--- Activity ---
Search the records for the word "variant". Copy every line where it appears.

--- Data in this exercise ---
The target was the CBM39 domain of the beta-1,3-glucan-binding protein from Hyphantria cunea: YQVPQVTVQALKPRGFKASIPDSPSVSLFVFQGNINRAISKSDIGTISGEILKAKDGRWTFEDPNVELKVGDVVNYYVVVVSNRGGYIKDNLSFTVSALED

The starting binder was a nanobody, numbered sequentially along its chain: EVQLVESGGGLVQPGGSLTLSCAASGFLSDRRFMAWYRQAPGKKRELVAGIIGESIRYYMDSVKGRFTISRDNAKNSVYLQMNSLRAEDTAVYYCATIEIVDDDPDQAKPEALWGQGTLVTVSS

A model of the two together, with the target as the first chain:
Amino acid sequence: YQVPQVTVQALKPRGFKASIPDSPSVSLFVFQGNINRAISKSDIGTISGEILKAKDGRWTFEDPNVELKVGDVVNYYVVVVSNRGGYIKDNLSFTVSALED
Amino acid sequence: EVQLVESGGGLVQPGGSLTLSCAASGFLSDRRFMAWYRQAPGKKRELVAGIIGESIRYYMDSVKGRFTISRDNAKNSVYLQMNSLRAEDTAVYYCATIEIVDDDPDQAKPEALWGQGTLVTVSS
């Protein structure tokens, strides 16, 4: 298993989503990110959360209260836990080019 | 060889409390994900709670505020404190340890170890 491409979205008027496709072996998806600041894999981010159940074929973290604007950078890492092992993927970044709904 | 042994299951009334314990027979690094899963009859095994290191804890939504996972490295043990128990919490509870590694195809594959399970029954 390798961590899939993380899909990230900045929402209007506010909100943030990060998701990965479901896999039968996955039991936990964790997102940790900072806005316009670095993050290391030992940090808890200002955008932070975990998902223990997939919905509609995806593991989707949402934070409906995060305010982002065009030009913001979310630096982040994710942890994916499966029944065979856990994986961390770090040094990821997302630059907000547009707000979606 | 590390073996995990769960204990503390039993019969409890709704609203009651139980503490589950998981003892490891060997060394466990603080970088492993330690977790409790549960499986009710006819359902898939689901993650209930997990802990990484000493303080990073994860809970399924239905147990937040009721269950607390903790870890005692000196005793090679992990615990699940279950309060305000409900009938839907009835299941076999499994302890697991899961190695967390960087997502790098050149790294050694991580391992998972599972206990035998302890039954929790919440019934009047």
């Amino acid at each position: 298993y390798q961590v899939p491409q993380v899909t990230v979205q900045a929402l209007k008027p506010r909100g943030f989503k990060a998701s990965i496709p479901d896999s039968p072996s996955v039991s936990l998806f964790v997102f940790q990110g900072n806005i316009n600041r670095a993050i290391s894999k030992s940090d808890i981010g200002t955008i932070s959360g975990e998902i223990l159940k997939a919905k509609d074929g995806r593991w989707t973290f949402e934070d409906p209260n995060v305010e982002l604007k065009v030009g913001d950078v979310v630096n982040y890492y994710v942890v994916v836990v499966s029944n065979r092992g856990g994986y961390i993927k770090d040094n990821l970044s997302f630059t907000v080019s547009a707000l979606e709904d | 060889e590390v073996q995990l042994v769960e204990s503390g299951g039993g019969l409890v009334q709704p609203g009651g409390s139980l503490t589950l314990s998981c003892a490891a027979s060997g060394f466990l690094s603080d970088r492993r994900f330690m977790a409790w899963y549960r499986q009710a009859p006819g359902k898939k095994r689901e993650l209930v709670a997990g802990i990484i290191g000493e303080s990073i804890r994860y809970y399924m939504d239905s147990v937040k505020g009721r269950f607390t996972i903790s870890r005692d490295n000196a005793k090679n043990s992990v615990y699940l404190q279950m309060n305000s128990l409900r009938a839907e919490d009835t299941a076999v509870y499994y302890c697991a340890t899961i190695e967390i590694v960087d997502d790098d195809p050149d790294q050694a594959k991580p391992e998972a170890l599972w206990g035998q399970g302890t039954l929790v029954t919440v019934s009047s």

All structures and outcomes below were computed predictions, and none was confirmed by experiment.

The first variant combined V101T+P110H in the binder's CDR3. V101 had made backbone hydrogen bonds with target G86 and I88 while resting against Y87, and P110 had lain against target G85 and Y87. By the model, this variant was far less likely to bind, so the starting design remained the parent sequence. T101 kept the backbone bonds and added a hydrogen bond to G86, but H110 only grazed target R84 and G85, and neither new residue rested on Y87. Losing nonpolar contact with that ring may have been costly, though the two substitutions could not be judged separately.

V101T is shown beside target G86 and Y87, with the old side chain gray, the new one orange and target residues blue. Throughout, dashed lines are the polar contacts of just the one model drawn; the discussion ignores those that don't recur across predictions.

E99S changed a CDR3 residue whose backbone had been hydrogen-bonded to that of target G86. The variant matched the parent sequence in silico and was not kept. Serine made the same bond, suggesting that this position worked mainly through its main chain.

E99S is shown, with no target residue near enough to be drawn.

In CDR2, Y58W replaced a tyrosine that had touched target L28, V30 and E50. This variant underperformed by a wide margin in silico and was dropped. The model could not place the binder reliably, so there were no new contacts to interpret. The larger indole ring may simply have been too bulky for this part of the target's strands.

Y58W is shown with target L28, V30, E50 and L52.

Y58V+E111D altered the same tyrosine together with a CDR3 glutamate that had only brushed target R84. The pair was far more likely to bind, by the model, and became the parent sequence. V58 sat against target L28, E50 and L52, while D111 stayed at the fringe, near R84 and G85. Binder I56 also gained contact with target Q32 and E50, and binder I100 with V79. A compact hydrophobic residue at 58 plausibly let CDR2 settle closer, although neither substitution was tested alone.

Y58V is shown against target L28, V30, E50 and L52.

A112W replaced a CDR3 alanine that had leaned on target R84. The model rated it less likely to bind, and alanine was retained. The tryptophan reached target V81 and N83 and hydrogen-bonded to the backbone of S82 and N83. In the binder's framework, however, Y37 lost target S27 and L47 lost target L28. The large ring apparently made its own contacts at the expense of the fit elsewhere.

* * *

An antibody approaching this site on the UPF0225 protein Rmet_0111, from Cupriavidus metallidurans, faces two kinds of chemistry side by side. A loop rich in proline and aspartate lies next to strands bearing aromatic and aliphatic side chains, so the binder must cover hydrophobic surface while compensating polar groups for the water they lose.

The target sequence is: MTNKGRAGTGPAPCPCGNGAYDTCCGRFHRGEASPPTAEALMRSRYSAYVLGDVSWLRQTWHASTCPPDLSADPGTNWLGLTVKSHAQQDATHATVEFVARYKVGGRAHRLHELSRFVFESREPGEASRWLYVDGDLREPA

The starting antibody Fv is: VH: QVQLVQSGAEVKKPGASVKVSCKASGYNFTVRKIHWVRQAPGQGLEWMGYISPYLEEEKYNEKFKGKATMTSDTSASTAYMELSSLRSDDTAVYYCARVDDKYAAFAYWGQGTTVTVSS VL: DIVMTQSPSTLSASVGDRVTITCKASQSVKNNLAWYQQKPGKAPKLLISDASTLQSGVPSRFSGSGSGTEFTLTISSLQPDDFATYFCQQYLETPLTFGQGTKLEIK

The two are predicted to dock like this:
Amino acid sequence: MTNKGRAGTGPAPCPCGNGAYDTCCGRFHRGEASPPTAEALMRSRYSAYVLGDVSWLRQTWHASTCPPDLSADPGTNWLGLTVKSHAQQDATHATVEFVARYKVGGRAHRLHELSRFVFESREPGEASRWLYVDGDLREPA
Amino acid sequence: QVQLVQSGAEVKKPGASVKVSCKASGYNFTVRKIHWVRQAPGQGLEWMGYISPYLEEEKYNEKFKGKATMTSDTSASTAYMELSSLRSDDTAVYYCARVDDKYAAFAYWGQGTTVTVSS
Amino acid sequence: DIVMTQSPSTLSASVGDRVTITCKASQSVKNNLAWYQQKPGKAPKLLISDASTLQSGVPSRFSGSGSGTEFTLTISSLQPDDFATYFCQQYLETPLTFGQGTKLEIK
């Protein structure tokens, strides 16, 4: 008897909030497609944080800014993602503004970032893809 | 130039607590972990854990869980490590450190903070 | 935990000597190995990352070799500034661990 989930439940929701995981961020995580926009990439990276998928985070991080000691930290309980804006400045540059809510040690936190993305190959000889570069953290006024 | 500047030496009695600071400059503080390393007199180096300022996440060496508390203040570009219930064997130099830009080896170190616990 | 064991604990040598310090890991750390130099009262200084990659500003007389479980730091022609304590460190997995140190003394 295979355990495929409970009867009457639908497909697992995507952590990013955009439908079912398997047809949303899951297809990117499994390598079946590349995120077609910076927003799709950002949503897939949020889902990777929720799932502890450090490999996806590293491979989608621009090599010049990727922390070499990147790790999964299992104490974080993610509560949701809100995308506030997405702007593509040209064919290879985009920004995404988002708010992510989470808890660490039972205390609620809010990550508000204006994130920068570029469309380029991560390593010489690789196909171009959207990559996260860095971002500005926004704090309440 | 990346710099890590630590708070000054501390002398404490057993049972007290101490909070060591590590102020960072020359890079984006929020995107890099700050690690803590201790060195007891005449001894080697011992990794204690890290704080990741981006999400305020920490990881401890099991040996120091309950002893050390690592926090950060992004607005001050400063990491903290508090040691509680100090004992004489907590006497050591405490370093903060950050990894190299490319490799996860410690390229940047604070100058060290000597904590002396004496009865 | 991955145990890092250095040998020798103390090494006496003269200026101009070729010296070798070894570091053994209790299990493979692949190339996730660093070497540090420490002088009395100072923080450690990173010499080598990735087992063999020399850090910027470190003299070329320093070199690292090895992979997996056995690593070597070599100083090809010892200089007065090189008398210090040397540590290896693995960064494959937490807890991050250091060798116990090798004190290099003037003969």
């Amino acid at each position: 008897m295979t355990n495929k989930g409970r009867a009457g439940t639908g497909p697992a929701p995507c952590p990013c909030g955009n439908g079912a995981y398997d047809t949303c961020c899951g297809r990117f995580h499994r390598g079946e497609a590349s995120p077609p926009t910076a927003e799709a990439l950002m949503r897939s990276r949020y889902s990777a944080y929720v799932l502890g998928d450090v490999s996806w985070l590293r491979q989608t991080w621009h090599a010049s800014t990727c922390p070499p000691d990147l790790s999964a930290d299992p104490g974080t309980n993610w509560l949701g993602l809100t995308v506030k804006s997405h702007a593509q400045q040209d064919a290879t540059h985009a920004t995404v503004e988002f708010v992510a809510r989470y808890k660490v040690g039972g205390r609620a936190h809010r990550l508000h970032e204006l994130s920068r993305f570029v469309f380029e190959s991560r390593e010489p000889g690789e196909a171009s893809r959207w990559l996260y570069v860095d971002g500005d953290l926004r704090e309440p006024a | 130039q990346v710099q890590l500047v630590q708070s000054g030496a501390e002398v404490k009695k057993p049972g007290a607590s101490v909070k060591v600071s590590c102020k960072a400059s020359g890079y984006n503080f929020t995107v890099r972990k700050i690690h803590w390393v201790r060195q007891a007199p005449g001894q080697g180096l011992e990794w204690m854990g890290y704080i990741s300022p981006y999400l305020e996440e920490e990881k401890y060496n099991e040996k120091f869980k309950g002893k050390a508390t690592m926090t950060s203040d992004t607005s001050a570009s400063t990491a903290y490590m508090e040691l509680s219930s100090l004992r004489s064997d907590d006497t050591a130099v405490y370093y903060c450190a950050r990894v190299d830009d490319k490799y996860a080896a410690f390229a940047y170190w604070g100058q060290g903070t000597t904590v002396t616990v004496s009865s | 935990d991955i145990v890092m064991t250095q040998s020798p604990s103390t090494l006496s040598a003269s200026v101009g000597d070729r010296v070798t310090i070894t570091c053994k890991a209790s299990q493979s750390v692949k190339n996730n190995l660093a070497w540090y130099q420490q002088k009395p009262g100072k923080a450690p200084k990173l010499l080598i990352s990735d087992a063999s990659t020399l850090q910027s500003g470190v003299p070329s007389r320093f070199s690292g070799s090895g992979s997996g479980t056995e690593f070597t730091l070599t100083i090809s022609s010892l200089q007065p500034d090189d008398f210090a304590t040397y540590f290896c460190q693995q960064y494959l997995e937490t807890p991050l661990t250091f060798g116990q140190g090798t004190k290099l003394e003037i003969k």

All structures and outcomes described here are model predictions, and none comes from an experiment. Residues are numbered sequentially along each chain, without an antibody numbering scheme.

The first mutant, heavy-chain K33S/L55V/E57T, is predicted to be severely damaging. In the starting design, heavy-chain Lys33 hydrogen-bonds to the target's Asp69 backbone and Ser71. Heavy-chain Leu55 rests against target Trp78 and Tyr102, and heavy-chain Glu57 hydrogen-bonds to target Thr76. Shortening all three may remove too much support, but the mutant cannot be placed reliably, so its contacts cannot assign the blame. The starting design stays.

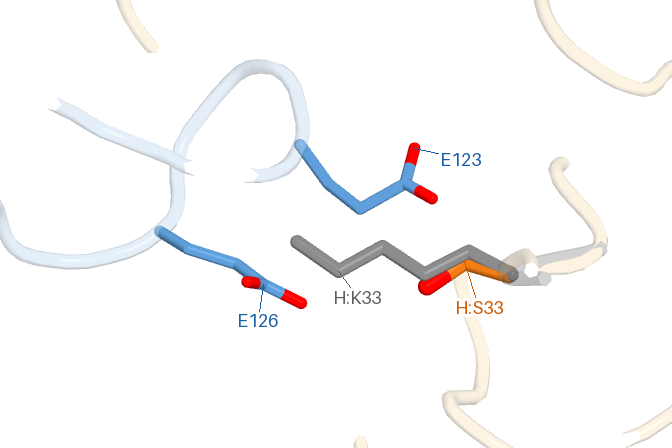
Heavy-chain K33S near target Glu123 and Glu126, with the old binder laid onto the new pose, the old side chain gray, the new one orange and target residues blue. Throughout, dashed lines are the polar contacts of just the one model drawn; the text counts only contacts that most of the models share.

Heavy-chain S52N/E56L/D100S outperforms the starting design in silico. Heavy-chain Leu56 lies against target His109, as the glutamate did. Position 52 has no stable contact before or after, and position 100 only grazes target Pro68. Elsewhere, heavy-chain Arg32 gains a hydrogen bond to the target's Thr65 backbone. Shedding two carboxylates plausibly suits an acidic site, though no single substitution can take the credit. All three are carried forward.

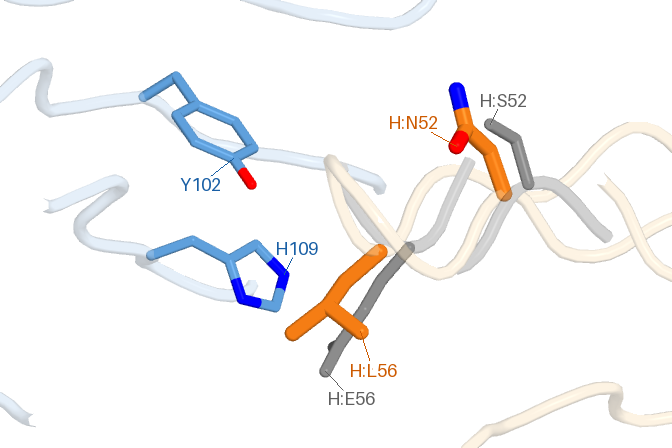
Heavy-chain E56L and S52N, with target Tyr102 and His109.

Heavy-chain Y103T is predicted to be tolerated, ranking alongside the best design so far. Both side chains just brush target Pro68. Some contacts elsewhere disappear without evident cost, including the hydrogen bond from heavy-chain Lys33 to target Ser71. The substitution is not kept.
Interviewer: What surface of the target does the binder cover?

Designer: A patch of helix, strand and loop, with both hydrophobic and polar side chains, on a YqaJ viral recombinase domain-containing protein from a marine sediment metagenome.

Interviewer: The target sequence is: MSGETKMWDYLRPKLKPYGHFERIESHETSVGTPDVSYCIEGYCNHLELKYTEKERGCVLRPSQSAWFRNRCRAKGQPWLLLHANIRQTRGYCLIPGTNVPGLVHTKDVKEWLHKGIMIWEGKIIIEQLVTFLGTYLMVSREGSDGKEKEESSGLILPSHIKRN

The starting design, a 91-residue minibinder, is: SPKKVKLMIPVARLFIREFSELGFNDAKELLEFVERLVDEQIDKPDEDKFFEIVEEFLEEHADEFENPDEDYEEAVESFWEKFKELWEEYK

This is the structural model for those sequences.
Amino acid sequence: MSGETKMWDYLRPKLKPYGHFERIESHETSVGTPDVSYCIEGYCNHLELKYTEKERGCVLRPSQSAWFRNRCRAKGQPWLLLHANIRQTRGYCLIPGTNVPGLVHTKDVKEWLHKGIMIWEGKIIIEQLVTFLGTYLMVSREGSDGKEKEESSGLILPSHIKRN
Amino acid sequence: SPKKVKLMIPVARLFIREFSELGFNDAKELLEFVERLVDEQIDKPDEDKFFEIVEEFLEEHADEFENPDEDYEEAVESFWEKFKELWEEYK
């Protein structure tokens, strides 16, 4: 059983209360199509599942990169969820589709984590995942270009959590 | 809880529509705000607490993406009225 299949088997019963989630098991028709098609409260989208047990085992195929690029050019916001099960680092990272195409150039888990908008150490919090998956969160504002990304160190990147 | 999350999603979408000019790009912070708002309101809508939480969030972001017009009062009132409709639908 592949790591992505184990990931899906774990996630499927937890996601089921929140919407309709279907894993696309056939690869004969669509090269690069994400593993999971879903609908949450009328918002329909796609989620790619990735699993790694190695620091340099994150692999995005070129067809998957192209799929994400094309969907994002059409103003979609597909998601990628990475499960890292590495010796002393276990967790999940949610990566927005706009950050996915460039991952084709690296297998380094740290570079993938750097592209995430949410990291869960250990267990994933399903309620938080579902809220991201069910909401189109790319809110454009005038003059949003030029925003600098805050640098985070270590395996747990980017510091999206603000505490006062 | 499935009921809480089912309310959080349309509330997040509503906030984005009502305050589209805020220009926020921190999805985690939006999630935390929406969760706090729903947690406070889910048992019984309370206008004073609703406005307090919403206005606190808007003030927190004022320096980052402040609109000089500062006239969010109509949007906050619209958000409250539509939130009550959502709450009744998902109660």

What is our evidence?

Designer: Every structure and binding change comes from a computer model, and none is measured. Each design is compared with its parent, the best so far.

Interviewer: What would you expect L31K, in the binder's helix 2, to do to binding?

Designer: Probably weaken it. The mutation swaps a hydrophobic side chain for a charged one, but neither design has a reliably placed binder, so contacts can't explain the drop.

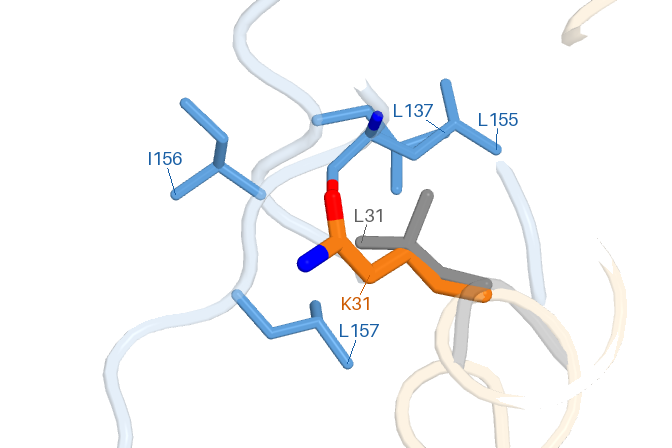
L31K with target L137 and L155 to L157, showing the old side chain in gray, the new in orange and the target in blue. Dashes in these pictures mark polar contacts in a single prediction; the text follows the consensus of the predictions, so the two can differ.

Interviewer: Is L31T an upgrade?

--- Response for this exercise ---
The first variant combined V101T+P110H in the binder's CDR3. V101 had made backbone hydrogen bonds with target G86 and I88 while resting against Y87, and P110 had lain against target G85 and Y87. By the model, this variant was far less likely to bind, so the starting design remained the parent sequence. T101 kept the backbone bonds and added a hydrogen bond to G86, but H110 only grazed target R84 and G85, and neither new residue rested on Y87. Losing nonpolar contact with that ring may have been costly, though the two substitutions could not be judged separately.
E99S changed a CDR3 residue whose backbone had been hydrogen-bonded to that of target G86. The variant matched the parent sequence in silico and was not kept. Serine made the same bond, suggesting that this position worked mainly through its main chain.
In CDR2, Y58W replaced a tyrosine that had touched target L28, V30 and E50. This variant underperformed by a wide margin in silico and was dropped. The model could not place the binder reliably, so there were no new contacts to interpret. The larger indole ring may simply have been too bulky for this part of the target's strands.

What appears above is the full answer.